O que surpreende hoje e assusta é que Guedes se tornou um negacionista, não do vírus da Covid, da vacinação, ou do uso de máscaras, como seu chefe, mas das evidências da realidade econômica. O leitor poderá com razão argumentar que faz parte do papel do ministro da Economia discursar o otimismo. Sim, porém há que observar o limite do jogo do contente, o “polianismo” exacerbado, sob o risco de essa positividade transformar-se em ridicularidade.
Parece até que o ministro segue o ensinamento do oráculo Pangloss, personagem de Voltaire, para quem “é preciso dizer que tudo é o melhor possível”.
O ministro Guedes, na contramão da esmagadora maioria dos analistas, vê como equívoco as previsões de não crescimento em 2022. Identificou dois Brasis ‒ um dos “malucos” que enxergam crescimento zero ou mesmo recessão no próximo ano e outro, um Brasil de Poliana, do Doutor Pangloss, do governo Bolsonaro.
Classificou as previsões pessimistas como “conversa de maluco”, assegurando haver o que denominou de “crescimento contratado” e que tem informações “privilegiadas” de planos de investimentos privados prontos a arrebentar no ano que chega. Comemora, com a maior desfaçatez, alta episódica na Bovespa omitindo quedas sequenciais que trouxeram os índices de mais de 125 mil para o entorno de 100 mil pontos.
O crescimento a ser anotado para 2021, qualquer que seja, e apesar de calculado sobre base fraca, se compensar a queda de 2020, terá sido excelente negócio. Os dois trimestres passados apresentaram resultados pífios no desempenho do PIB na comparação com os períodos anteriores.

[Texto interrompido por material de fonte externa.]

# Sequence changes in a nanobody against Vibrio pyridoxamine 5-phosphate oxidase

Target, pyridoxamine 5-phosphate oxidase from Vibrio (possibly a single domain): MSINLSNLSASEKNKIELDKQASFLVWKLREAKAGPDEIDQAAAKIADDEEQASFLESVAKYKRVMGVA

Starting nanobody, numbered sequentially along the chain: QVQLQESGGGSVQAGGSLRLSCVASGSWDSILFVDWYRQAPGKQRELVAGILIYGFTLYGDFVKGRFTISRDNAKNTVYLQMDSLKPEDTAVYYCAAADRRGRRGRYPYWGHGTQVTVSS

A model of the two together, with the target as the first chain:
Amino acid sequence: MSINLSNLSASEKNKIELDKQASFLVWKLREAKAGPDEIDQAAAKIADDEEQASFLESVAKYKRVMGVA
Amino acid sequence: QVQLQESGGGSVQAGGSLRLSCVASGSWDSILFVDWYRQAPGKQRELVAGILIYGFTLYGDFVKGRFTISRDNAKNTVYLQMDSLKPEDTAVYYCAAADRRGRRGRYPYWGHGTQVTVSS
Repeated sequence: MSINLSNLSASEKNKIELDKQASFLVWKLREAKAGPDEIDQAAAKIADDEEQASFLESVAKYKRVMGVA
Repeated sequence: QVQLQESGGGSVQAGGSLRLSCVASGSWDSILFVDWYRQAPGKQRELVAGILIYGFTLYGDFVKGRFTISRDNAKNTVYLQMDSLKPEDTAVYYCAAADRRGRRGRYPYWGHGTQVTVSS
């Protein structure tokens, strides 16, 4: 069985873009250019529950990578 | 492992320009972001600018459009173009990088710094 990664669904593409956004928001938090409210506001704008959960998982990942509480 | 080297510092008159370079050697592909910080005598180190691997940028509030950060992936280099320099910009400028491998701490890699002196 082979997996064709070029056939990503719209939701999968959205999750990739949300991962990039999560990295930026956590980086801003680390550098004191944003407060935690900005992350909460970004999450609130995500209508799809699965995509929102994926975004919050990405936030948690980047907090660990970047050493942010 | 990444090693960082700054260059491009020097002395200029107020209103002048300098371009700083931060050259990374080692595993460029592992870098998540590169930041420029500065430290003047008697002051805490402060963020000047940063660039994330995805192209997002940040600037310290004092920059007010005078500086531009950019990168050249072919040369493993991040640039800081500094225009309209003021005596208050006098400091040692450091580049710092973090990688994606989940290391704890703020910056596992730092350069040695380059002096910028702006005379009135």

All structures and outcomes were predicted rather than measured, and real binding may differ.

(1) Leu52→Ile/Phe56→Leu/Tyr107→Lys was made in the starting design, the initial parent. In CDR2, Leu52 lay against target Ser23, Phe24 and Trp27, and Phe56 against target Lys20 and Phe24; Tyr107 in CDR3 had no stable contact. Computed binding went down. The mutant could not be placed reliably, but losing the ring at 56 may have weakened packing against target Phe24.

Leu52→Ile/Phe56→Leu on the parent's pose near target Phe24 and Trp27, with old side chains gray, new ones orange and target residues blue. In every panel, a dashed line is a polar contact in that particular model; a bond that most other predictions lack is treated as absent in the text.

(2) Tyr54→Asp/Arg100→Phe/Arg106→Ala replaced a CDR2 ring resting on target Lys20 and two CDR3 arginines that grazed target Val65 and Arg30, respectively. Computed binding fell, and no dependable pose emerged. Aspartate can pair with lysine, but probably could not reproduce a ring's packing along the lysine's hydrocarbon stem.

O cenário para a virada de 2022 é de pessimismo, eis que, tanto do ponto de vista interno quanto externo, não se vê luz mesmo fora do túnel.
No mundo, a preocupação com a pandemia permanece e não há sinais iminentes de garantia da reorganização das cadeias produtivas a curto prazo, fator essencial para a normalização de nossas exportações e estabilização dos preços das importações.
Acresce o imperioso combate à inflação, tarefa a que o Bacen se dedica com o afinco necessário, e nesta quarta-feira, 8 de dezembro, o Copom decidirá por nova alta da Selic, que rematará o ano com a taxa no entorno de 10%. Necessária e coerente decisão, porém, um estímulo negativo a mais para o desenvolvimento dos negócios em geral.
Tudo agrupado e ponderado, resta cenário para o ano do bicentenário da independência de crescimento zero ou negativo, ao lado de inflação ainda renitente, em resumo, estagflação. Para evitar o qualificativo grosseiro, creio que o ministro Guedes tem “conversa desarrazoada”.